Your instructions –
Return every line from the records below with the string "predictions".

[Data excerpts]
<<<<

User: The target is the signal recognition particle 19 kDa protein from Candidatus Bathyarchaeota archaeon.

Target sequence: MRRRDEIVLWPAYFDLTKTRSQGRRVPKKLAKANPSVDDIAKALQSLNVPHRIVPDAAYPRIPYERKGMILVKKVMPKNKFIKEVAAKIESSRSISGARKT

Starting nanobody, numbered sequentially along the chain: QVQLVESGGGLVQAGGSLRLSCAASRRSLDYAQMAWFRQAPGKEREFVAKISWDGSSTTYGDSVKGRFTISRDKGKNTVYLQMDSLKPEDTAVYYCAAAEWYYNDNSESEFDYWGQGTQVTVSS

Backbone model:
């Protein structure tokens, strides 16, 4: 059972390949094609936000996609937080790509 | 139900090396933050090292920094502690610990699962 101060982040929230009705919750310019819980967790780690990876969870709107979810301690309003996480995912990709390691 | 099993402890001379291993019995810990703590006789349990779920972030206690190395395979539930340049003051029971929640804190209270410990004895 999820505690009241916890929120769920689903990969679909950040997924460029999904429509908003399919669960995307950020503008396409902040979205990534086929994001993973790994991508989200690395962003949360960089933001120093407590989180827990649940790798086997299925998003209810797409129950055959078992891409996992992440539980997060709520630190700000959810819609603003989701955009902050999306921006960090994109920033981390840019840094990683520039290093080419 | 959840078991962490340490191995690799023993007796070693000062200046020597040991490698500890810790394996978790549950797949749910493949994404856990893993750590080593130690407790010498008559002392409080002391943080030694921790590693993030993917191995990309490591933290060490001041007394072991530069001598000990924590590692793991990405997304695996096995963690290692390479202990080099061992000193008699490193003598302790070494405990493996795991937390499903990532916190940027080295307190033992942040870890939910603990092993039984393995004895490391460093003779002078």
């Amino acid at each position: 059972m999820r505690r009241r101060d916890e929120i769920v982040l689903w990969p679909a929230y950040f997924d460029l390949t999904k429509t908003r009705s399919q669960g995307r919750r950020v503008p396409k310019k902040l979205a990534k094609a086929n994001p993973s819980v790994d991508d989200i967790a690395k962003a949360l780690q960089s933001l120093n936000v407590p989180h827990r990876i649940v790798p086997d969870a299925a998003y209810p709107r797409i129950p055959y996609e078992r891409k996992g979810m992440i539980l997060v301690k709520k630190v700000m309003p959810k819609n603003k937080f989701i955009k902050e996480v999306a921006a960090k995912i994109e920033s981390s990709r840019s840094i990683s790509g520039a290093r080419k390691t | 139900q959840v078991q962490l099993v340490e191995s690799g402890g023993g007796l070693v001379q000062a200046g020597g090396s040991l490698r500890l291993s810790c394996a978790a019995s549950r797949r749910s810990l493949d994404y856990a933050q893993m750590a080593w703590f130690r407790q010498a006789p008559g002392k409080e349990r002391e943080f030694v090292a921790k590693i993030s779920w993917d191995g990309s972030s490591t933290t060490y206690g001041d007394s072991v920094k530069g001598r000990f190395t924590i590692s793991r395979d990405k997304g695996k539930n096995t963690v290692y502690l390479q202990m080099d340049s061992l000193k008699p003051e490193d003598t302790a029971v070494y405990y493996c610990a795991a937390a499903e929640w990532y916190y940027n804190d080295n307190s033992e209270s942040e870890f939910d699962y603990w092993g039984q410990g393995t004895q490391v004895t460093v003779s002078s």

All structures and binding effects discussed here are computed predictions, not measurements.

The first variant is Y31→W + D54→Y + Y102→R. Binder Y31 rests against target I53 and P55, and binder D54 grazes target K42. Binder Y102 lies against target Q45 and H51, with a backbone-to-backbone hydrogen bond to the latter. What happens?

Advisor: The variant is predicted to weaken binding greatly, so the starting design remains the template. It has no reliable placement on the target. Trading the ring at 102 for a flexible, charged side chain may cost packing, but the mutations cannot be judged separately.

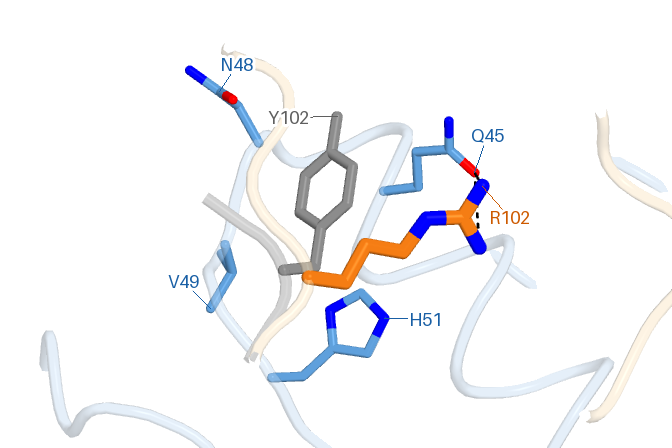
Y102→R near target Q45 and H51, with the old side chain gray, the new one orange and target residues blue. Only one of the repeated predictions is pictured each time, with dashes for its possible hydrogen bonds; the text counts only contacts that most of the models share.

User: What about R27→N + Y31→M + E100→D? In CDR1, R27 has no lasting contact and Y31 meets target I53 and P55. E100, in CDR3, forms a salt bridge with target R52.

>>>>

Exercise output –
All structures and binding effects discussed here are computed predictions, not measurements.
Y102→R near target Q45 and H51, with the old side chain gray, the new one orange and target residues blue. Only one of the repeated predictions is pictured each time, with dashes for its possible hydrogen bonds; the text counts only contacts that most of the models share.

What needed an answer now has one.